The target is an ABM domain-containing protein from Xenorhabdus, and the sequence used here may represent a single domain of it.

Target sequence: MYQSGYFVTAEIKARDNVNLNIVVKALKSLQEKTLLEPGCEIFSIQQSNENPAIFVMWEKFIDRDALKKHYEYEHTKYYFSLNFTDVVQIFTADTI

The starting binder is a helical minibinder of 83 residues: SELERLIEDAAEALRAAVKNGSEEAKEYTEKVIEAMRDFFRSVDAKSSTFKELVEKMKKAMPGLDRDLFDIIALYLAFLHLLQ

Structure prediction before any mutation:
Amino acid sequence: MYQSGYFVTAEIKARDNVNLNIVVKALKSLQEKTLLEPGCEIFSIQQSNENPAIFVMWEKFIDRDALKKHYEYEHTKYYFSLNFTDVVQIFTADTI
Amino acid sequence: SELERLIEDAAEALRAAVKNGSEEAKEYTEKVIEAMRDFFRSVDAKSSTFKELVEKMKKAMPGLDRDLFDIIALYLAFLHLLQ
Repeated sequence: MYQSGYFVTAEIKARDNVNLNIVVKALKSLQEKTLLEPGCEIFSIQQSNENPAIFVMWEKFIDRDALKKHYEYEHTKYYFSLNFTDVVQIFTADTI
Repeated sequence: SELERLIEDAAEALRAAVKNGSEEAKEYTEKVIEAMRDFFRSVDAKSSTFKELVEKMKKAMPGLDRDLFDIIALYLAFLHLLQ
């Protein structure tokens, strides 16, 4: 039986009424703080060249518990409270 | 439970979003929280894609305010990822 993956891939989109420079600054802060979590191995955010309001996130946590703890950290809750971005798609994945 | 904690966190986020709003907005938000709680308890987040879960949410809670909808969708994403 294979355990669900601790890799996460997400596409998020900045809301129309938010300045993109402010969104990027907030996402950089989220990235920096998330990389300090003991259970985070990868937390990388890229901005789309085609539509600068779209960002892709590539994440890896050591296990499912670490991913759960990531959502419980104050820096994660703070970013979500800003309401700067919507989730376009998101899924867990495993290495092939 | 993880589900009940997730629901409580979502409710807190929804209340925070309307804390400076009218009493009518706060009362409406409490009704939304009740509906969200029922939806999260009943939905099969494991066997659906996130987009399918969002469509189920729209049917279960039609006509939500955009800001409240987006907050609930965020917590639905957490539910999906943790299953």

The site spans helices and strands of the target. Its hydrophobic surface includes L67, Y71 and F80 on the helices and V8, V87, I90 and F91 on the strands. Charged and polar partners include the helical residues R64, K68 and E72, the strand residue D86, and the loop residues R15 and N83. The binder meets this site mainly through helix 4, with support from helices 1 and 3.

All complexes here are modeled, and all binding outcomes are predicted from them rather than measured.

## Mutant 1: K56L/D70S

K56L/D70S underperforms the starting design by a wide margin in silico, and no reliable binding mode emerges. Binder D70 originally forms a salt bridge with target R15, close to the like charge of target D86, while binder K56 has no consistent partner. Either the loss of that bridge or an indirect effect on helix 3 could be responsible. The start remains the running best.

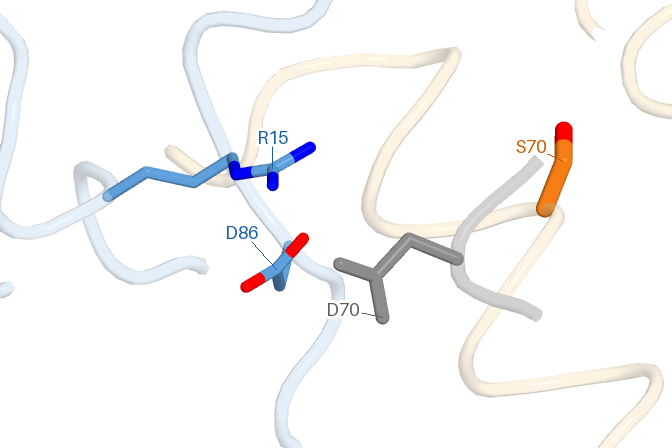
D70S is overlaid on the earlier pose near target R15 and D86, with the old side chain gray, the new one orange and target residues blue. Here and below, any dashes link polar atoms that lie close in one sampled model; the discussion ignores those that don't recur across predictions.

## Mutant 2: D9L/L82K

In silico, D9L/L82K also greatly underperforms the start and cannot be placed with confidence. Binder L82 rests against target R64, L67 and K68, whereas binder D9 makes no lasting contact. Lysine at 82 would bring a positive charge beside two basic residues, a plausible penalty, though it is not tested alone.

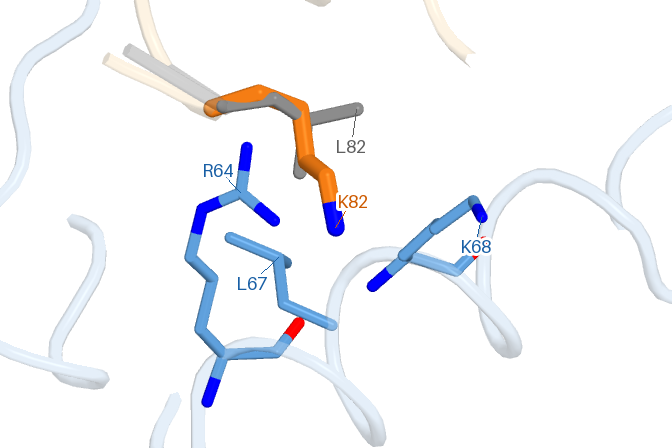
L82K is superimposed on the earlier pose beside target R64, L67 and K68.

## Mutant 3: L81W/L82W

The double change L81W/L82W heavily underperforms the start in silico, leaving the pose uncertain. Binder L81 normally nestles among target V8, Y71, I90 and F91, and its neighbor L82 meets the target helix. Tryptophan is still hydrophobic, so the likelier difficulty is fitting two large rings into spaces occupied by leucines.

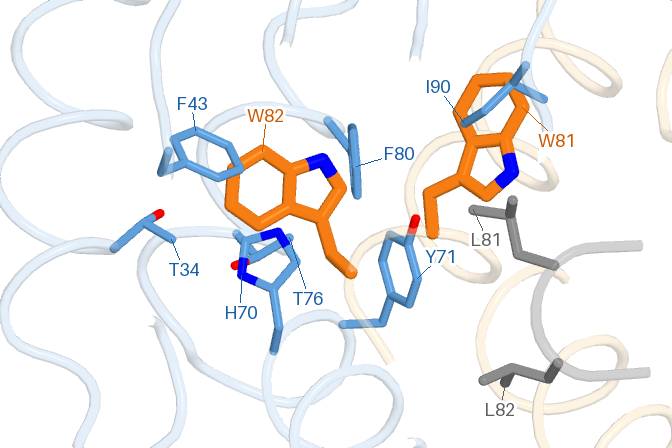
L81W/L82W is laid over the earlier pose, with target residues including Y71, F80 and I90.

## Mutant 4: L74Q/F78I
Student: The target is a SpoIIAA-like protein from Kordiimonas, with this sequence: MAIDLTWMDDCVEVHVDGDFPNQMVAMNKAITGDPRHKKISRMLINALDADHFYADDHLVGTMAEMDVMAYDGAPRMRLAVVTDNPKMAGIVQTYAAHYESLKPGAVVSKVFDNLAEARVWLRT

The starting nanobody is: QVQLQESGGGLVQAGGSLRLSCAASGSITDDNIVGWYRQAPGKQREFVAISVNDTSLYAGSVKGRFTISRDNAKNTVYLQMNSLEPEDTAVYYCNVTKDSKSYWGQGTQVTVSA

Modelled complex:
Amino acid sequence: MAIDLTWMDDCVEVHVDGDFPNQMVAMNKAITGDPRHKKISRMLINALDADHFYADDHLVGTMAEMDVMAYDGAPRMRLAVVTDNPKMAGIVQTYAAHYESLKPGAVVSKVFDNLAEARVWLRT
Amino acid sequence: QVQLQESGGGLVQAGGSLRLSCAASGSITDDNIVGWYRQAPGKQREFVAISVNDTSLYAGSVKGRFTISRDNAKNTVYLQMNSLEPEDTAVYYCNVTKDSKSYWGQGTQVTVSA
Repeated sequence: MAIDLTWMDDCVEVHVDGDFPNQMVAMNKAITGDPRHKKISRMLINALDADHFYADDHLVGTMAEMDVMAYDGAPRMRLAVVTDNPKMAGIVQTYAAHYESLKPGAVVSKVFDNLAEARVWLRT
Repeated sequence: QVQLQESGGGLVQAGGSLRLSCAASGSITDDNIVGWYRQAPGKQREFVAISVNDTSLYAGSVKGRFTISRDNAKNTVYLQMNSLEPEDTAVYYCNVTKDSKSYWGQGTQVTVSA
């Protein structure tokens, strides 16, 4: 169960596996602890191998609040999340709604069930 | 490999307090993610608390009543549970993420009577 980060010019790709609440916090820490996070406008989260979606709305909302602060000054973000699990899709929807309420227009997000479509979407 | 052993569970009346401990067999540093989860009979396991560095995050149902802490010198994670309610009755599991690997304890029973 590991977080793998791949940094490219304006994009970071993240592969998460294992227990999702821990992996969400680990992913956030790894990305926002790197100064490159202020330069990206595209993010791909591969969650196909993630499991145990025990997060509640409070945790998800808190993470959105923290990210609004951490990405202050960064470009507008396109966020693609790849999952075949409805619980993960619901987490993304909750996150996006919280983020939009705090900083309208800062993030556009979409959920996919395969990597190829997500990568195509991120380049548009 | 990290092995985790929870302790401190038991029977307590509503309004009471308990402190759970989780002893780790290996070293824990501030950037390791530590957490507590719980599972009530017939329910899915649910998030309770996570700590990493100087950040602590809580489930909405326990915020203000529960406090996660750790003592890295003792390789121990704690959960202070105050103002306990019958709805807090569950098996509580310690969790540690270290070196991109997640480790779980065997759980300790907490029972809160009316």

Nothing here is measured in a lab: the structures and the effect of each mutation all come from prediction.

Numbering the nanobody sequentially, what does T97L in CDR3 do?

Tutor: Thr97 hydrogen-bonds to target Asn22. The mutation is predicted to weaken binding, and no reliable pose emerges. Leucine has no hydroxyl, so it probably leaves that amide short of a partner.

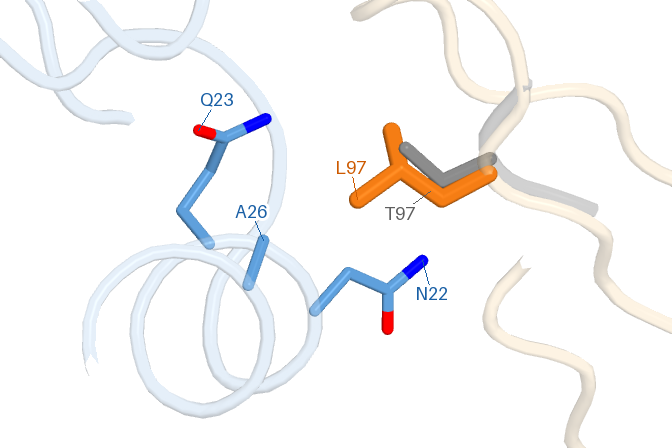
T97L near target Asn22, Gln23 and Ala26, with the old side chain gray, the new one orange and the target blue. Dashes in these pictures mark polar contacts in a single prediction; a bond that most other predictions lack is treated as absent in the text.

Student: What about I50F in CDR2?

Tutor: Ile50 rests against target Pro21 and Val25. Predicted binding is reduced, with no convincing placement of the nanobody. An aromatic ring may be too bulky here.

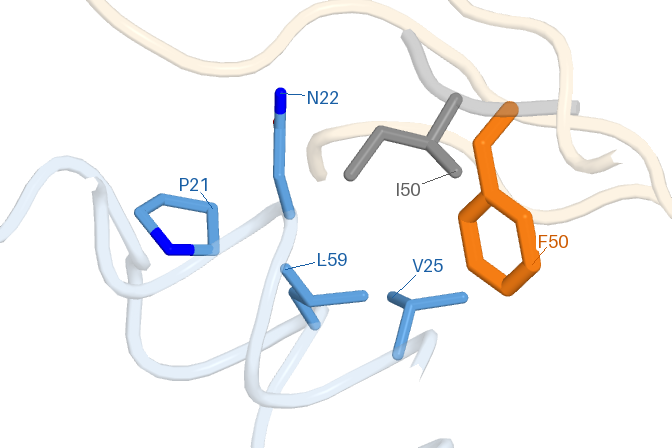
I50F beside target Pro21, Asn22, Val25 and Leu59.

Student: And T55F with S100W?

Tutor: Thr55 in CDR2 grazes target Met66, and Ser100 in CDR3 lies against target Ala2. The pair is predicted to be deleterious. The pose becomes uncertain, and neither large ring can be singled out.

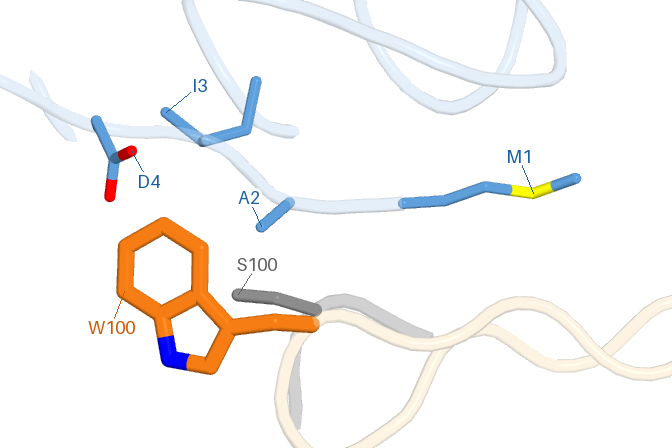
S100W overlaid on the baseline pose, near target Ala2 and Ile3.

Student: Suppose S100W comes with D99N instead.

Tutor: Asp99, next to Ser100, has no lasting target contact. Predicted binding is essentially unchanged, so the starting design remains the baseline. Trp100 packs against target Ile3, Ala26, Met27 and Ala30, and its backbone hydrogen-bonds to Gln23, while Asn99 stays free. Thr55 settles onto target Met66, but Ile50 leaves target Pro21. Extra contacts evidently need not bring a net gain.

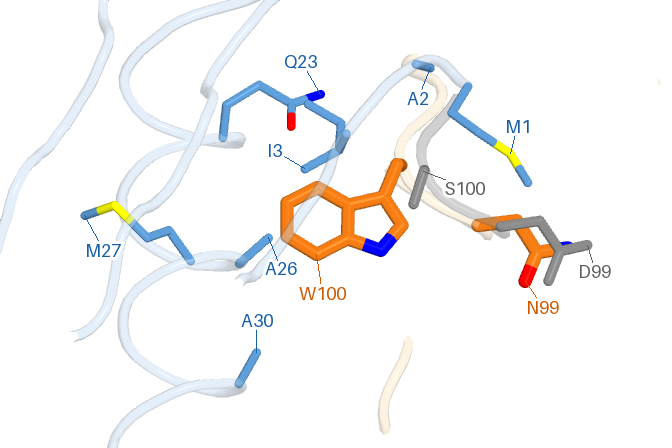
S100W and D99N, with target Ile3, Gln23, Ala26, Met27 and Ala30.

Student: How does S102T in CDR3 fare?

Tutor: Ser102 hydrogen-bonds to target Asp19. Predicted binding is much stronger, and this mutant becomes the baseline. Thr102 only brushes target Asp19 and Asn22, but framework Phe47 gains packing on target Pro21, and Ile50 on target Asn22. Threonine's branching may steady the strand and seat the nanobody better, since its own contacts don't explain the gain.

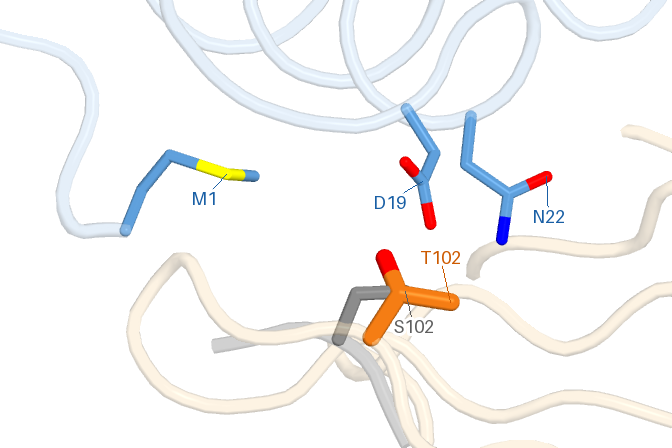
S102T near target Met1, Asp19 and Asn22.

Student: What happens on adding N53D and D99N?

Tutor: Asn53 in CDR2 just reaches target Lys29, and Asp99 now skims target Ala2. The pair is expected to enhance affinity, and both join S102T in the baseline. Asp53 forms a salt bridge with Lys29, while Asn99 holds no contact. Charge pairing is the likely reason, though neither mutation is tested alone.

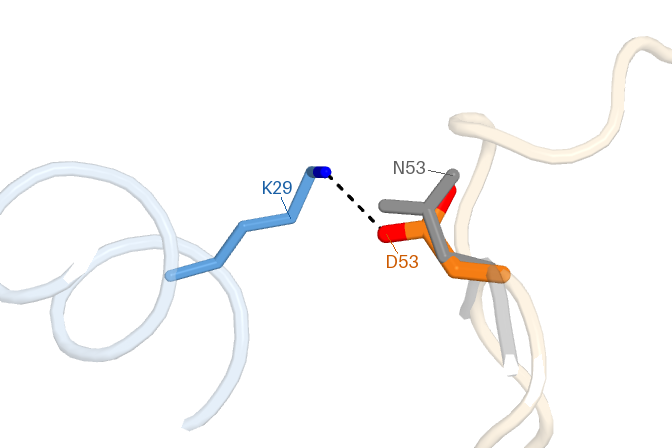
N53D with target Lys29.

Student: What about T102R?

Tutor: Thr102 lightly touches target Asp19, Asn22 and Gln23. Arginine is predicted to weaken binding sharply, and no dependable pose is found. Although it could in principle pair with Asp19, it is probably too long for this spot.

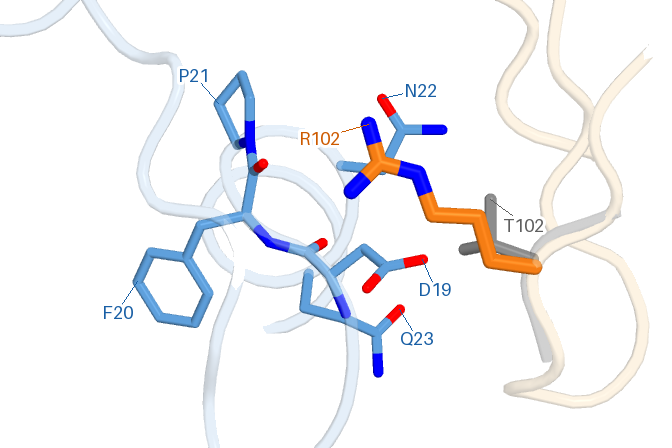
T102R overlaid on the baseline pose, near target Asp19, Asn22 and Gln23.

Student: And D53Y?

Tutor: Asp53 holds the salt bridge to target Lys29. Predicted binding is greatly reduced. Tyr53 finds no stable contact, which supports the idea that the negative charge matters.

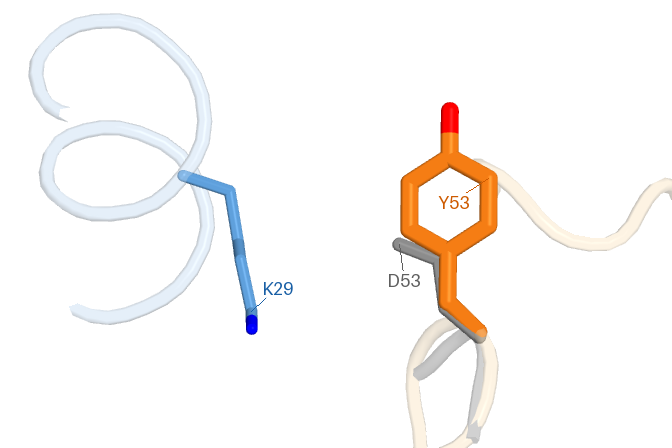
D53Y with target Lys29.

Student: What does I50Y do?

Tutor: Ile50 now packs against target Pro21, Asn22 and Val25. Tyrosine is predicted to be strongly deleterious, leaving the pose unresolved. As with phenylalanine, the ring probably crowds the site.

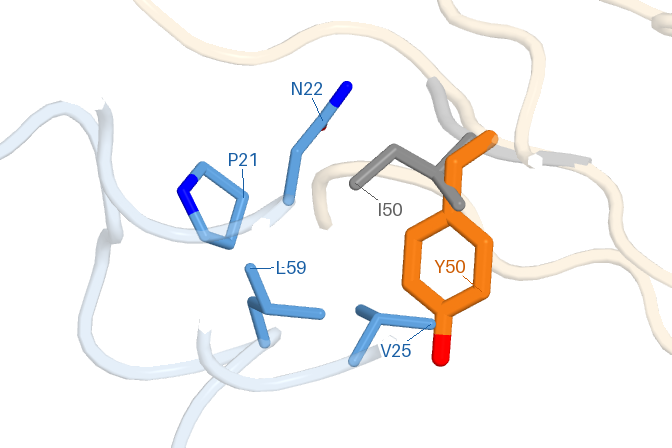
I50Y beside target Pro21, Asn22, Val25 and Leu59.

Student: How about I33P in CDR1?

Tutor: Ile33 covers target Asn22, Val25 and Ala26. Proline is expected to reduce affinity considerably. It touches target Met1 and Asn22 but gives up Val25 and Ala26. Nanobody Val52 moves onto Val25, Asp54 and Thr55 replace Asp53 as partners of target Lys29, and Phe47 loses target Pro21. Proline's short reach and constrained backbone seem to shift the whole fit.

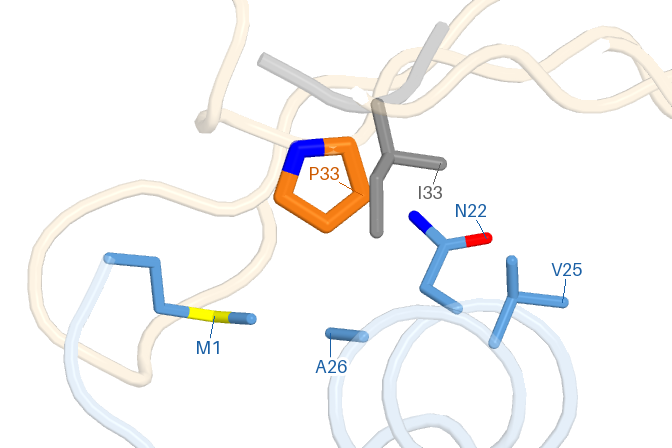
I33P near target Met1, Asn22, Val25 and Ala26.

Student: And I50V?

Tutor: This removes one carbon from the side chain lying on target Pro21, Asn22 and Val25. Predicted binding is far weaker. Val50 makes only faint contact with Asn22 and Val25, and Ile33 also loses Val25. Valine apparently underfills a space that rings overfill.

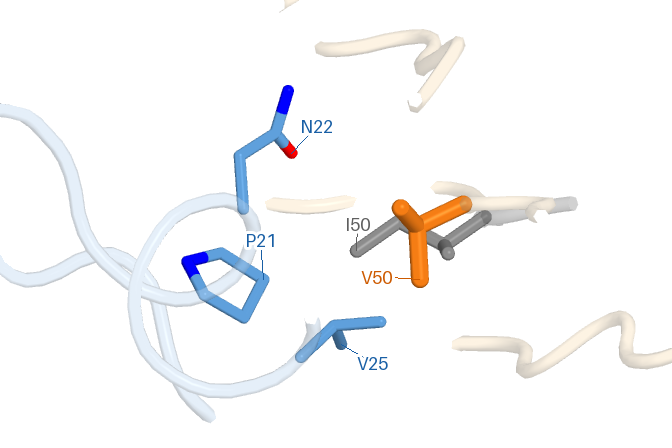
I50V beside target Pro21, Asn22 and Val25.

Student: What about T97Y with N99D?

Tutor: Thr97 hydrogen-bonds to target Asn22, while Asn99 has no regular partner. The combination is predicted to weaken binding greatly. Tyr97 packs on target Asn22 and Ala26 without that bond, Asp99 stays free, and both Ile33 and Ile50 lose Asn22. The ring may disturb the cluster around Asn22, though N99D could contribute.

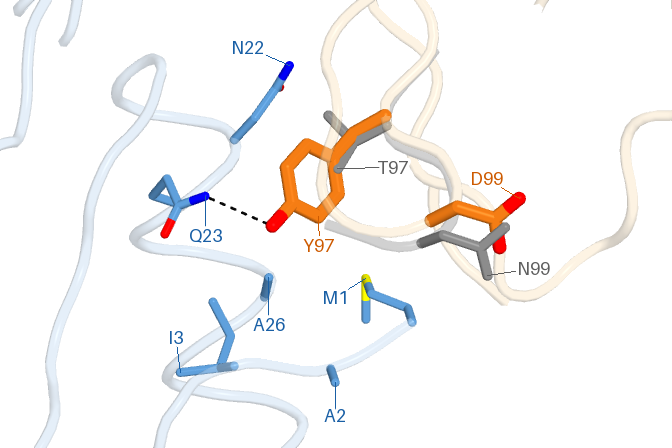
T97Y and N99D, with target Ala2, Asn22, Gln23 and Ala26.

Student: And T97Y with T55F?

▶ Task goal: Though the entries above contain pictures, none should be copied; reproduce only the lines between the one holding "Nothing here is" and the one holding "Student: Suppose S100W", inclusive, exactly as written.

▶ Task output:
Nothing here is measured in a lab: the structures and the effect of each mutation all come from prediction.

Numbering the nanobody sequentially, what does T97L in CDR3 do?

Tutor: Thr97 hydrogen-bonds to target Asn22. The mutation is predicted to weaken binding, and no reliable pose emerges. Leucine has no hydroxyl, so it probably leaves that amide short of a partner.

T97L near target Asn22, Gln23 and Ala26, with the old side chain gray, the new one orange and the target blue. Dashes in these pictures mark polar contacts in a single prediction; a bond that most other predictions lack is treated as absent in the text.

Student: What about I50F in CDR2?

Tutor: Ile50 rests against target Pro21 and Val25. Predicted binding is reduced, with no convincing placement of the nanobody. An aromatic ring may be too bulky here.

I50F beside target Pro21, Asn22, Val25 and Leu59.

Student: And T55F with S100W?

Tutor: Thr55 in CDR2 grazes target Met66, and Ser100 in CDR3 lies against target Ala2. The pair is predicted to be deleterious. The pose becomes uncertain, and neither large ring can be singled out.

S100W overlaid on the baseline pose, near target Ala2 and Ile3.

Student: Suppose S100W comes with D99N instead.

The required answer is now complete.